Биомедицинская масс-спектрометрия MALDI

[Shreyner]

Добрый день!у меня такой вопрос: для своей дипломной работы я исследую сайты ацетилирования белков крови человека и крысы (альбумин и гемоглобин) при их взаимодействии с ацетилсалициловой кислотой методами масс-спектрометрии. На данный момент мной проведена модификация этих белков и сняты масс-спектры (MALDI), найдены модифицированные пики (т.е. сранивала модифицированный и немодифицированный белок на появление новых пиков с разницей 42.01 Да), но чтобы доказать, что модификация прошла и это именно АСК нужно провести MS-MS анализ, но найденные пики малы по интенсивности и поднять их для тандемной масс-спетрометрии очень сложно.

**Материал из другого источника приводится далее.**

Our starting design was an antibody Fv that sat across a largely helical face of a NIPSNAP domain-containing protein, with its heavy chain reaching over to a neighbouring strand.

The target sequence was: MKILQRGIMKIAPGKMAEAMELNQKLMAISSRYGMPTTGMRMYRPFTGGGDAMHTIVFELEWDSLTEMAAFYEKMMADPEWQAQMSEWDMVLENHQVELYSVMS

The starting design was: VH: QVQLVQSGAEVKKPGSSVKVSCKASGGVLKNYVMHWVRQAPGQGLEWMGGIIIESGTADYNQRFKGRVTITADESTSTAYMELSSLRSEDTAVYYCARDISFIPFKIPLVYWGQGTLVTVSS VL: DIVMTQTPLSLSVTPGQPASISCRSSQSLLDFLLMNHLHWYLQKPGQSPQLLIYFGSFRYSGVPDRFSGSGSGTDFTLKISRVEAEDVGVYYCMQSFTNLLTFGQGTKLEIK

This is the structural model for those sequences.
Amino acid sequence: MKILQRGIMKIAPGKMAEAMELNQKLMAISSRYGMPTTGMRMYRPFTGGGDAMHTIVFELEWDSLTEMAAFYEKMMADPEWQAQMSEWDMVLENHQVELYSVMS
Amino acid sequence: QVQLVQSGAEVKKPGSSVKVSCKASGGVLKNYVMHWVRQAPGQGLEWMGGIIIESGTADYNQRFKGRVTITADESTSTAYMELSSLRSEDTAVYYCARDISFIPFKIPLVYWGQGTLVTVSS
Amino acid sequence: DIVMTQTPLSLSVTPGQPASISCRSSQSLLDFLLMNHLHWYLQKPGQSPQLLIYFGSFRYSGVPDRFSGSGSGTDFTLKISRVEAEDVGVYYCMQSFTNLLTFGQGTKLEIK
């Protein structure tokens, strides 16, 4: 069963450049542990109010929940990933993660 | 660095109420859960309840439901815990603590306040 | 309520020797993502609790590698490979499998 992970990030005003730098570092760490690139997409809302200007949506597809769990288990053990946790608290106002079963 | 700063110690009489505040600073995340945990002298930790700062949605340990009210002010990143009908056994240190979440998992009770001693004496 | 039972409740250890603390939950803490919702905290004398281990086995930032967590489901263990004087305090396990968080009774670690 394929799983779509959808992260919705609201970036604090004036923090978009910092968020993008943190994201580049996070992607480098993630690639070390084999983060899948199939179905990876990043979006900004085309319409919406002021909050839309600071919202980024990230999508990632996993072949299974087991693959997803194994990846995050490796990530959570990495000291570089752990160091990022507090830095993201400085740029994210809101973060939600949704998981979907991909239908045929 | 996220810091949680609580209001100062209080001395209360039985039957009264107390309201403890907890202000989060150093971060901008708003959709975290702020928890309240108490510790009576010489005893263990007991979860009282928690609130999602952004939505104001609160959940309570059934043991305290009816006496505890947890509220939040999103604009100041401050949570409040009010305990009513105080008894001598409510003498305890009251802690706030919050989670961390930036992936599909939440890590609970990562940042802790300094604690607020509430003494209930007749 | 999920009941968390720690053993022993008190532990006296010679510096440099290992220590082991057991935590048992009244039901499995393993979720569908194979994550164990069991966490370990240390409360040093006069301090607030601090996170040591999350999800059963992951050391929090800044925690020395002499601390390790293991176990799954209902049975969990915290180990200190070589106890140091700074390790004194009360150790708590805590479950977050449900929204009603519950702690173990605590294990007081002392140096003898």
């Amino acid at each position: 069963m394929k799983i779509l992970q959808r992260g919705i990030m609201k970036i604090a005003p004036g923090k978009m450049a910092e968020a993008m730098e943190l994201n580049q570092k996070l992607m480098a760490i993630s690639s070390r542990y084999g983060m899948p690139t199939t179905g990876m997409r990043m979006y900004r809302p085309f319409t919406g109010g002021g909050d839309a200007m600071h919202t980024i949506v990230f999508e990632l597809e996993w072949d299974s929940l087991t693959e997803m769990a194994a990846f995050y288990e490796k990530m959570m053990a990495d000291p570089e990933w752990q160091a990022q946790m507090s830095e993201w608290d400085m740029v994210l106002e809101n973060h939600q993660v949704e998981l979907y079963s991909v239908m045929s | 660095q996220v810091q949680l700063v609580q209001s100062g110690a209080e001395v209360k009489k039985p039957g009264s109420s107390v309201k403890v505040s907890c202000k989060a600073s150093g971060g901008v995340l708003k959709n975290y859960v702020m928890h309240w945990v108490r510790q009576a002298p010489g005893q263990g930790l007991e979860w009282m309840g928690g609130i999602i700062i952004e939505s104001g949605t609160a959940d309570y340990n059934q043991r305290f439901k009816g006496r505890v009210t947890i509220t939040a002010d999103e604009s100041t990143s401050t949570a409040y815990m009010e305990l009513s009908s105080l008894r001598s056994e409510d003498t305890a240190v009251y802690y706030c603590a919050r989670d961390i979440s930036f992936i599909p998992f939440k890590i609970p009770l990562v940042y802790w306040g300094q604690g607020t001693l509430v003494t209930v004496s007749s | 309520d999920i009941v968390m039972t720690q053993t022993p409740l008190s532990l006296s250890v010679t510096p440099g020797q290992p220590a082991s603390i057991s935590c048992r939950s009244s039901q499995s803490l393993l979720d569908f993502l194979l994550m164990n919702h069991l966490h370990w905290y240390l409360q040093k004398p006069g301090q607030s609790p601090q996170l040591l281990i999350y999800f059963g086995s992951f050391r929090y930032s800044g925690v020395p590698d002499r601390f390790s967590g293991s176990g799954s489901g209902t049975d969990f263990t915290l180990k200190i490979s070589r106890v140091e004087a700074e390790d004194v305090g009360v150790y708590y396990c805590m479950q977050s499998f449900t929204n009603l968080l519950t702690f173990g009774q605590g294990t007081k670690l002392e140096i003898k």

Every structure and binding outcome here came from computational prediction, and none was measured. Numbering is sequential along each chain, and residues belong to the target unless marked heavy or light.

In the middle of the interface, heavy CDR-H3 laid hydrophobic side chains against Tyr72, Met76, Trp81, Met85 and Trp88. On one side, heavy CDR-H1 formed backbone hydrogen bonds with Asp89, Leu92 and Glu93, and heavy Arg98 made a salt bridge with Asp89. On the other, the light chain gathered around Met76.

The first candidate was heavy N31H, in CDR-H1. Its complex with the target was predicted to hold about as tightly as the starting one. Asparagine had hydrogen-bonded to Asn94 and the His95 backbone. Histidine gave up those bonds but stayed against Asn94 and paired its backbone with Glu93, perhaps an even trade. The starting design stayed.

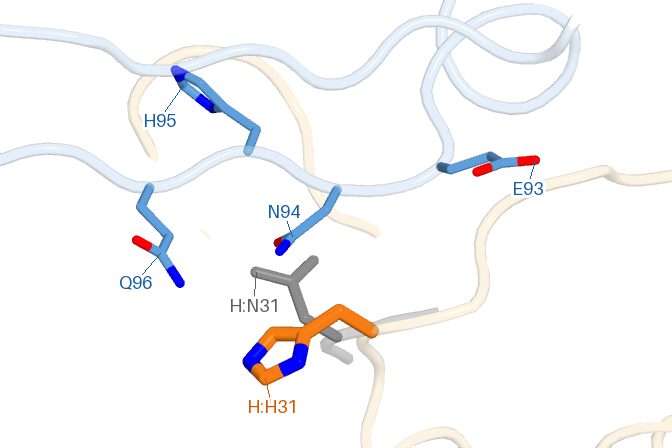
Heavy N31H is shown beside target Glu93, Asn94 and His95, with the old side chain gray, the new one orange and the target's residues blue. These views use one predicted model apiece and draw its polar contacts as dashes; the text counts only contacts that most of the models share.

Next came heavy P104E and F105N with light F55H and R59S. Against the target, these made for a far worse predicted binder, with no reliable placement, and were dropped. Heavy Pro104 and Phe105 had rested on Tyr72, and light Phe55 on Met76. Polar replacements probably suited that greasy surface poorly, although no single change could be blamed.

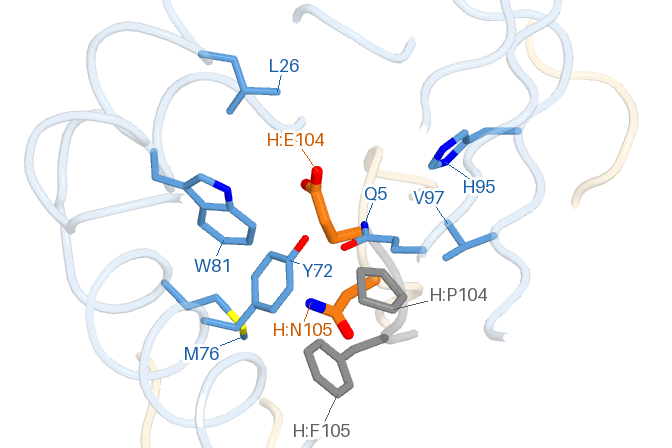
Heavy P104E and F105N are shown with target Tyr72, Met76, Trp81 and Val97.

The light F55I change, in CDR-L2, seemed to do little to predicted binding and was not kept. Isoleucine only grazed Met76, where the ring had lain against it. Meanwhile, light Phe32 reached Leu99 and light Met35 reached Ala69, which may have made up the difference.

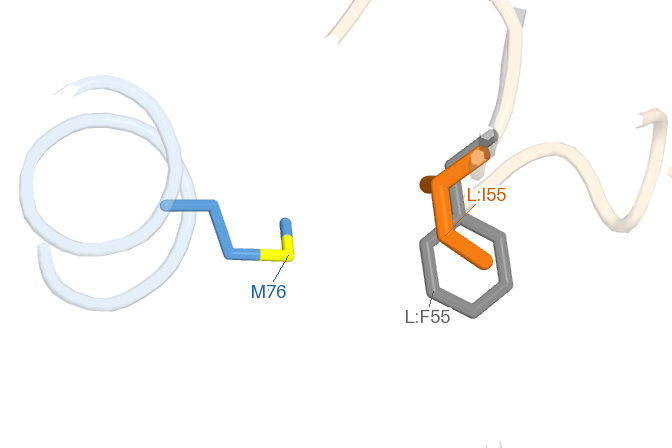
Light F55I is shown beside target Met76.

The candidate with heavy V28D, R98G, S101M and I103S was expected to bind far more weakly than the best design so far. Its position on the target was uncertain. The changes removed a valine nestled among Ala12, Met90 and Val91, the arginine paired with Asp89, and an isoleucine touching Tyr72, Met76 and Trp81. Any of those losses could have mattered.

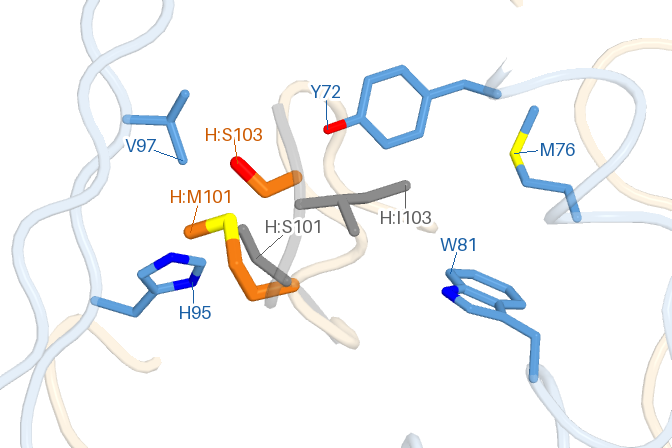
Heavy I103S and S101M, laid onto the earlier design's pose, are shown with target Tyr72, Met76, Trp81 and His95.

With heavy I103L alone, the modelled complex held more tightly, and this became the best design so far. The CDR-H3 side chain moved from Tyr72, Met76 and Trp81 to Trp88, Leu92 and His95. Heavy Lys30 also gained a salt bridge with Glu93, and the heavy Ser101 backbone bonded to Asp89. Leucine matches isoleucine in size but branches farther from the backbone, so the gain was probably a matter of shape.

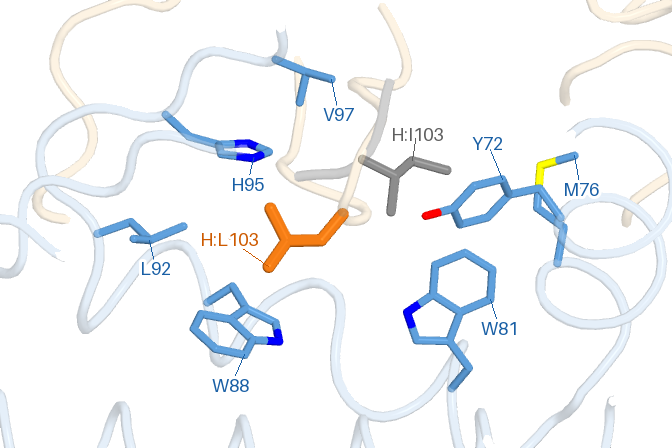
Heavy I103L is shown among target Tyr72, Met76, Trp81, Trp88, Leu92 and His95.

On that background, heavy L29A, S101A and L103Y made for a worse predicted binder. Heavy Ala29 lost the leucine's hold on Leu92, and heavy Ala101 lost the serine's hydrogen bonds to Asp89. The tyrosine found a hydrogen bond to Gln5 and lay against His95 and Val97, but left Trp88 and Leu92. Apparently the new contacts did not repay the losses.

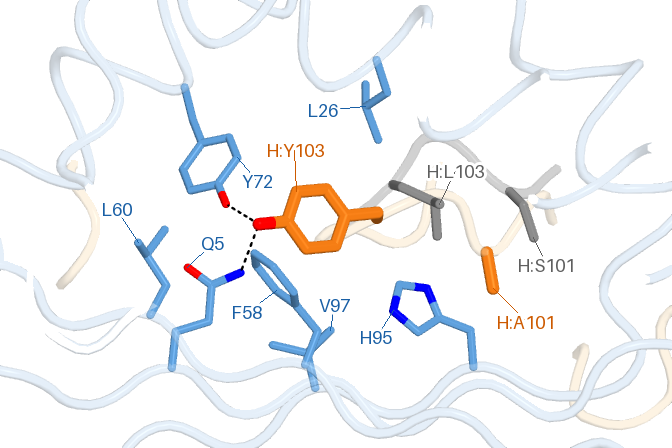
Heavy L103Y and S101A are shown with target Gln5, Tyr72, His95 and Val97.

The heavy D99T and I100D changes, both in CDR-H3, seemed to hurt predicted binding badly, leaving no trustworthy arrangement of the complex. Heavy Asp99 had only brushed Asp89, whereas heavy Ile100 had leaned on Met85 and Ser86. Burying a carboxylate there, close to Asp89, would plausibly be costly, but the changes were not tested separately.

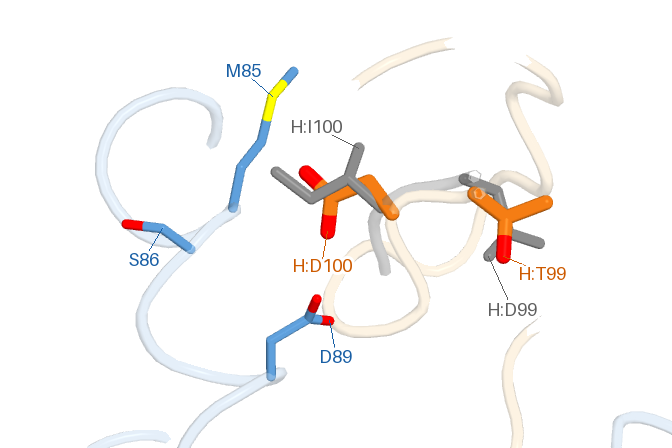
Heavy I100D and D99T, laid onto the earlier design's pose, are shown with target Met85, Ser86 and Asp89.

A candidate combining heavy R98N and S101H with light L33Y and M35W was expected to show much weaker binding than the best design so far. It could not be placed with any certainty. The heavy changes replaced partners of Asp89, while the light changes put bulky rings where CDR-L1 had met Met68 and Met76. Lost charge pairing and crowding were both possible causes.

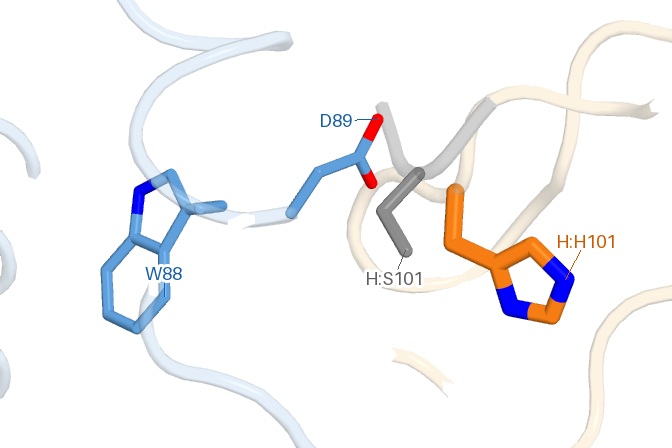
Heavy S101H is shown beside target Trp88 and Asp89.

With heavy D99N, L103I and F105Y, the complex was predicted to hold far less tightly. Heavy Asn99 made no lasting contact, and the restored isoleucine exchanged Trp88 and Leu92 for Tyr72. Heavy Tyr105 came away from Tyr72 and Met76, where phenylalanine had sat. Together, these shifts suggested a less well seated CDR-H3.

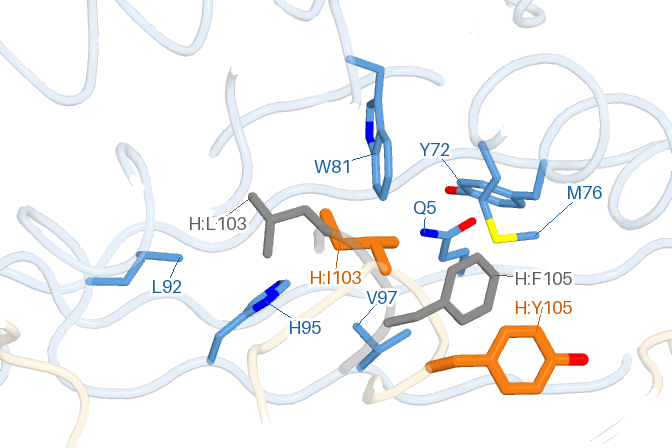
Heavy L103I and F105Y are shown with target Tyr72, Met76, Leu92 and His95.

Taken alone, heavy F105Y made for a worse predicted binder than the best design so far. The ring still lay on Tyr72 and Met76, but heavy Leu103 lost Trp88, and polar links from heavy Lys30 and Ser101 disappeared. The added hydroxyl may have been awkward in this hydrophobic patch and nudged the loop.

Может вы что-нибудь посоветуете, чтобы эти интенсивности повысить?
Для модификации мной были взяты различные концентрациИ АСК от 0.01-4 mM, после модификации проводился ферметативный гидролиз (трипсин), а дальше триптические гидролизаты я элюировала градиентом ацетонитрила с колонки С18.
Спасибо!

[DSP007]

Провести целевое выделение заданной фракции белков ультрацентрифугированием форменных элементов , колоночной Hilic-хроматографией , ионнообменной хроматографиией или плоскостным электрофорезезом сможете?
А по поводу непосредсвенно MALDi приглашаю вас на anchem , гдя я думаю Вас не откажется проконсультировать многоопытный в этих делах уважаемый Islander.

[Upstream]

Уверен, что ваша проблема решается без привлечения MS-MS, так как для таких исчерпывающе изученных белков последовательности (а следовательно и массы) всех триптических пептидов известны и где-то затабулированы. С высокой вероятностью будут ацетилироваться лишь N-конец и боковые аминогруппы лизинов. Причём в последнем случае будут наблюдаться продуты трипсинолиза с внутренним ацетилированным лизином -----Lys(Ac)------[Lys/Arg]. Если Вас волнуют маловероятные гипотетические продукты О-ацилирования, то их можно будет исключить по результатам кратковременного защелачивания до рН 9-10 (так же как и модификацию по гистидиновому имидазолу).

[Shreyner]

да, про то что ацелируется именно лизин мы в курсе. просто имеются данные и о возможной модификации серина.
в любом случае спасибо большое!

[avor]

Неужели трипсинолиз не отделяет одни сайты ацетилирования от других. Попробуйте другую протеазу, например химотрипсин или V8. Вообще протеаз много в софте к MALDI есть длинный список, надо подобрать такую(или такие), что бы серин и лизин оказались в разных фрагментах(кроме того есть еще и не ферментные методы специфичного гидролиза белка) и все. А я то думал у вас проблемы с доказательством того, что именно аспирин является источником ацетилирования.